Hardcover editions of recent exhibition catalogs--Picasso's portraits of his friends and lovers in Picasso and Portraiture and the works and world of Corot--are compelling to linger over in book form long after the crowded gallery scene is forgotten. So are stories of American museums and galleries, where credit to the founders can be leavened with gossip about wheeler-dealers of the Italian American art world. Artists who have slipped out of the public eye are always marked for reappraisals: the American William Glackens; the German-born Bernhard Gutman; and "the greatest German painter," the Goethean universalizer, Adolph Menzel. Nor ought one forget the French Pierre-Paul Prud'hon, master of erotic aesthetic strategies, rivetingly deconstructed here by John Elderfield.
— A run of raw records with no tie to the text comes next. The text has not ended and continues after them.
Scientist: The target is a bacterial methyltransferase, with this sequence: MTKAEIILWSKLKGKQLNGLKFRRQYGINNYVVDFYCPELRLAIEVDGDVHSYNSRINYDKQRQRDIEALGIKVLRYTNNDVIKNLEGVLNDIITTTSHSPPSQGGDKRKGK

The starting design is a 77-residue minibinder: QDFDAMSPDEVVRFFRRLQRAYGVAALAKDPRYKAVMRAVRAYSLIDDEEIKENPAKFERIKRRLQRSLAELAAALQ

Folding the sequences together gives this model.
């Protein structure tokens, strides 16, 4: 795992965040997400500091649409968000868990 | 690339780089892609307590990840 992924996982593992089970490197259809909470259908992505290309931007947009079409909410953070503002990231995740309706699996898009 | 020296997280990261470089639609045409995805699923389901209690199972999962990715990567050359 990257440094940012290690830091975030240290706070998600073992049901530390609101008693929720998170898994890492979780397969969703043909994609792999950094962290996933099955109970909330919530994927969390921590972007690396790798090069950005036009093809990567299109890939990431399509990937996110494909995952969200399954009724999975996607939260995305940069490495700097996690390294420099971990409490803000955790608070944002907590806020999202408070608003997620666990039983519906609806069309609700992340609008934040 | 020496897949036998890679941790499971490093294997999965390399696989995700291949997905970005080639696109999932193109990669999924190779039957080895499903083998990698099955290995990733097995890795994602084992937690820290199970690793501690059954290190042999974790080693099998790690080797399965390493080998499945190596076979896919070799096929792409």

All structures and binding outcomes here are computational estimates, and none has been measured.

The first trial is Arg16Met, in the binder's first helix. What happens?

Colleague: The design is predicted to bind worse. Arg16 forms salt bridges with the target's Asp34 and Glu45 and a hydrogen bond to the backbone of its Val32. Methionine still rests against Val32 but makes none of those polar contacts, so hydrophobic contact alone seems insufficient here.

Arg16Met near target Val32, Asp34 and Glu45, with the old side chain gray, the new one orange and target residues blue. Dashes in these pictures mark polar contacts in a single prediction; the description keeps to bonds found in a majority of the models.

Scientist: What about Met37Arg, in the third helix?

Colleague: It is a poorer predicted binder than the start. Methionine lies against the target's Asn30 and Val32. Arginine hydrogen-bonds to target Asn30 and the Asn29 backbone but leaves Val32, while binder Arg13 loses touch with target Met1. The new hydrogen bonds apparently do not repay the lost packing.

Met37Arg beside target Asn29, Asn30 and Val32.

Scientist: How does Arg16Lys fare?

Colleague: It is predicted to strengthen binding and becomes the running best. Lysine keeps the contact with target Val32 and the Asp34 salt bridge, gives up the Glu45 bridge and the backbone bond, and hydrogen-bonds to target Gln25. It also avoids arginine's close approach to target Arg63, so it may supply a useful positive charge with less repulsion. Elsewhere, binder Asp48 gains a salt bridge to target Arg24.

In fact, there is an enjoyable freedom to many of these texts, refreshing after the long freeze when Greenbergian formalism was the rule in art writing. An eloquent and often witty tome is Colin Eisler's on the treasures of the Berlin museums, Masterworks in Berlin: A City's Paintings Reunited. His writing has the same "eccentric, loopy authority" he attributes to one German painter. A gorgeously expanded reissue of Bob Haak's work on the The Golden Age: Dutch Painters of the Seventeenth Century well-earns its reputation. With over a thousand illustrations, it roots the "great flowering" of 17th century painting in political, economic and social circumstances. Another perspective on that troubled, brilliant age, so like ours in many ways, is Andre Chastel's retranslated and enlarged meditation on French Art: The Ancien Regime 1620-1775. His text is full of such happy asides as that, "in an effort to seduce, the king himself performed in ballets . . . [and] excelled in slow dances, which suited the majesty of his figure."
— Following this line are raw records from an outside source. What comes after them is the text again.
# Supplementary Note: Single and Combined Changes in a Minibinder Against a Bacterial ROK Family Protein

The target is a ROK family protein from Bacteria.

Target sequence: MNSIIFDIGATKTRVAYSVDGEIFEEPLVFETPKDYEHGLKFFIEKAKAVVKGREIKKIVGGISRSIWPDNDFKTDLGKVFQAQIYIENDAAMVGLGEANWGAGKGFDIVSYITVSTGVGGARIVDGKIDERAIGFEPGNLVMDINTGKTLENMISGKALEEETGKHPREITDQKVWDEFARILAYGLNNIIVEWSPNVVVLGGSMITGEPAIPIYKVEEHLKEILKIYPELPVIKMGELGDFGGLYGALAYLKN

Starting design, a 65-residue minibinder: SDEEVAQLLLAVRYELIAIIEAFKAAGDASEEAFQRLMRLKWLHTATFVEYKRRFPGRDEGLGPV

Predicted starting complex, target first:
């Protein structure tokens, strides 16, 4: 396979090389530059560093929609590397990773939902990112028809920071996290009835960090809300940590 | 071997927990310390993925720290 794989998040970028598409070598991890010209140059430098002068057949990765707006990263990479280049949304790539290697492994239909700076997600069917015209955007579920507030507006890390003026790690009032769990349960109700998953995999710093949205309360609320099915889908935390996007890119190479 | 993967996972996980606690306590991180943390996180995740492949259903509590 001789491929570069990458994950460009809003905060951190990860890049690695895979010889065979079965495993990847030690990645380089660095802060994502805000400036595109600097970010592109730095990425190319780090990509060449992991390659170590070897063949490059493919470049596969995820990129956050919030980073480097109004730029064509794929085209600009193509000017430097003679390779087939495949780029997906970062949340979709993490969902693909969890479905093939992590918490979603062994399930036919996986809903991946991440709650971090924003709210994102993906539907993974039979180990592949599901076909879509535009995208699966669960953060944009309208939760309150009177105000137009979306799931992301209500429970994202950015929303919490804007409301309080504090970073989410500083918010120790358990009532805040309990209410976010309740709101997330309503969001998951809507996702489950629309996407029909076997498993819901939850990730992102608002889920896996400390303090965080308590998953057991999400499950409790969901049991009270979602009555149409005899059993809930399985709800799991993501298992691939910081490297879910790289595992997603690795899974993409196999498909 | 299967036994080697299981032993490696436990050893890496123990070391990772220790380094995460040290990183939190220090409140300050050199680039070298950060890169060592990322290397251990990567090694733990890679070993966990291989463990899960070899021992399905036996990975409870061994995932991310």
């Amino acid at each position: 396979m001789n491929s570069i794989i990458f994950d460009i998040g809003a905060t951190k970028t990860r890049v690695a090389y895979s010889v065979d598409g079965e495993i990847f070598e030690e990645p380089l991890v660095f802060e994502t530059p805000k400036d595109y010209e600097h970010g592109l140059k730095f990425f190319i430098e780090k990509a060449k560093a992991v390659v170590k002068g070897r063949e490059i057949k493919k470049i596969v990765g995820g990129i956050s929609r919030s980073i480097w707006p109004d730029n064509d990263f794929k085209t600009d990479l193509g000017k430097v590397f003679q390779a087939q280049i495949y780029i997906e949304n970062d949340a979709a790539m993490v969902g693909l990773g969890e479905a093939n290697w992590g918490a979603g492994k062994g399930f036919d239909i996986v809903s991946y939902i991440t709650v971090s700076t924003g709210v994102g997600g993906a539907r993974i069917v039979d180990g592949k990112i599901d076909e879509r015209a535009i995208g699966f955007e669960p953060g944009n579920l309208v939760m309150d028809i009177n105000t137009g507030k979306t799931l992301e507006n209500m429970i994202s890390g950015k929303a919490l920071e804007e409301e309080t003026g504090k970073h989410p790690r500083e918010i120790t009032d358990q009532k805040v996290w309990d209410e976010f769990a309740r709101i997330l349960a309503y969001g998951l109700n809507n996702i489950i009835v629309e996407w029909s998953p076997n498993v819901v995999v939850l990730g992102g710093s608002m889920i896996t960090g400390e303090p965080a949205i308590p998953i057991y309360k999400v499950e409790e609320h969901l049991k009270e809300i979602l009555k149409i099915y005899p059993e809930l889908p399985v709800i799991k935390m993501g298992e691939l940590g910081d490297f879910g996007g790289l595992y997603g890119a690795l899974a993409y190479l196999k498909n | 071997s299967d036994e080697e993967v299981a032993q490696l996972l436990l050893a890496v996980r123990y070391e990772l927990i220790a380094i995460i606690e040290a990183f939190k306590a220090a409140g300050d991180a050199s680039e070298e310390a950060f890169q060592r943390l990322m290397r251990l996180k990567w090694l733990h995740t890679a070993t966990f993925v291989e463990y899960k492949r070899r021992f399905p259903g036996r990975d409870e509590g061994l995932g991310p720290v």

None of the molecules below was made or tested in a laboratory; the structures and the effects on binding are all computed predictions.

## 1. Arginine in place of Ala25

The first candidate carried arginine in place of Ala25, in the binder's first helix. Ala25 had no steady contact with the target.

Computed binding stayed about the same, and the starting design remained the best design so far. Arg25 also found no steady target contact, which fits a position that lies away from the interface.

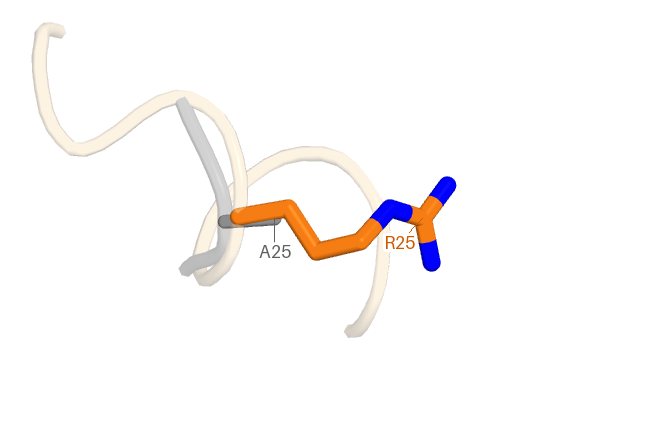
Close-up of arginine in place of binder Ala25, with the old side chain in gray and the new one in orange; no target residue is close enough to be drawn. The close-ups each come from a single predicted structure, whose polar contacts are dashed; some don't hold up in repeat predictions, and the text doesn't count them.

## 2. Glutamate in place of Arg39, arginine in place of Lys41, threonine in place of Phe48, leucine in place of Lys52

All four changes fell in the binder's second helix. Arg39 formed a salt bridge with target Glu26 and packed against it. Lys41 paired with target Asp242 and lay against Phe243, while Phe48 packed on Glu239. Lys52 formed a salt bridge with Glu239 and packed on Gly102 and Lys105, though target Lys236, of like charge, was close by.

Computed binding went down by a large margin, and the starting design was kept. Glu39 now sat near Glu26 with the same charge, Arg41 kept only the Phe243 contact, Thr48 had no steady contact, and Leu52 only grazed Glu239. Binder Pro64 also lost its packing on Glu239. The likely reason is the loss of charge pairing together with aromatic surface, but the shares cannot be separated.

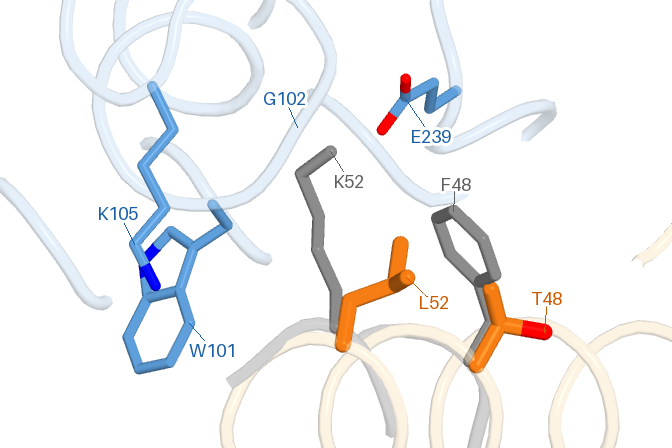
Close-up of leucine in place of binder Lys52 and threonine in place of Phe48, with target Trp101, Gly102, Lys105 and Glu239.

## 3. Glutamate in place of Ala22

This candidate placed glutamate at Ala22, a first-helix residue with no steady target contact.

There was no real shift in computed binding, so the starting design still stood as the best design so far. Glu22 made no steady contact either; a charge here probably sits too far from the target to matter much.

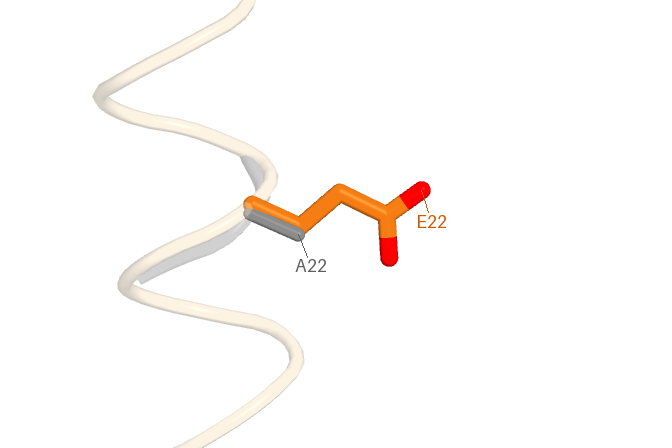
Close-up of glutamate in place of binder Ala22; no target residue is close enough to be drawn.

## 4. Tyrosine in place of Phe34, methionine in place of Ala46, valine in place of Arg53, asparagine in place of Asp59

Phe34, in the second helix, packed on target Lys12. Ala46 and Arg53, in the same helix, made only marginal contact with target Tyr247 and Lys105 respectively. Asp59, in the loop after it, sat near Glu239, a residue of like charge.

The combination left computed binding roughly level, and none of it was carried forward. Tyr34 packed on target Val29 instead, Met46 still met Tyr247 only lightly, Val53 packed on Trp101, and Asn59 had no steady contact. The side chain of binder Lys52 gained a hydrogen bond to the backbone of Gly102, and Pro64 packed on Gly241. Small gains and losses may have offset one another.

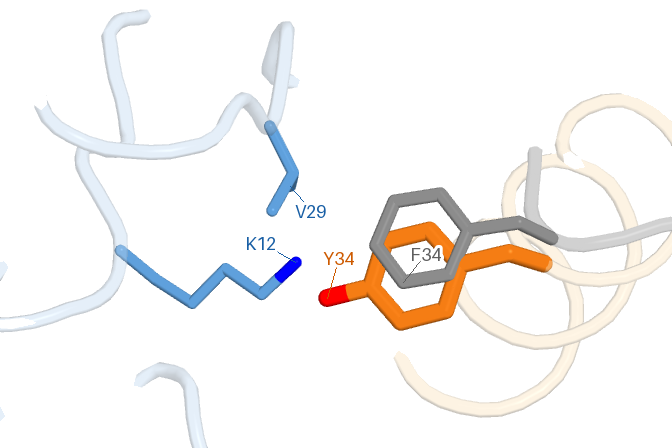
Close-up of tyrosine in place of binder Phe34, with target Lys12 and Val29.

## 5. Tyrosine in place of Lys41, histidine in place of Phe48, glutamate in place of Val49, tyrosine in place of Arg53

One may wonder about the source of the surge of desire for visual expression and contemplation that swept 17th century Europe. If the reason was to shore up memory in a time when many people were coming to think of the world as dark, even doomed to decline, a like impulse may be at work today, providing cause enough to fabricate and own such treasures at these.


Holiday 1996 / BOOK CITY

ART THROUGH THE AGES by Helen Gardner. (Harcourt Brace: $60, 1200 pp.)

MASTERWORKS IN BERLIN: A City's Paintings Reunited by Colin Eisler. (Bulfinch/Little, Brown: $125, 704 pp.)

PICASSO AND PORTRAITURE edited by William Rubin. (Museum of Modern Art: $45, 136 pp.)

BERNHARD GUTMAN: An American Impressionist by Percy North. (Abbeville: $65, 199 pp.)

WILLIAM GLACKENS by William H. Gerdts, essay by Jorge H. Santis. (Abbeville: $65, 224 pp.)

THE GOLDEN AGE DUTCH PAINTERS OF THE SEVENTEENTH CENTURY by Bob Haak. (Stewart Tabori & Chang: $75, 336 pp.)

FRENCH ART: The Ancien Regime 1620-1775 by Andre Chastel. (Flammarion: $75, 336 pp.)

COROT edited by Gary Tinterow, Michael Pantazzi, and Vincent Pomarede. (The Metropolitan Museum of Art/Abrams: $65, 322 pp.)

THE LANGUAGE OF THE BODY: Drawings of Pierre-Paul Prud'hon text by John Elderfield drawings selected by Robert Gordon. (Abrams: $65, 221 pp.)


And Bear in Mind:

IMPRESSIONISTS SIDE BY SIDE by Barbara Ehrlich White. (Knopf: $60, 293 pp.)

BENOZZO GOZZOLI by Diane Ahl. (Yale University Press: $60, 340 pp.)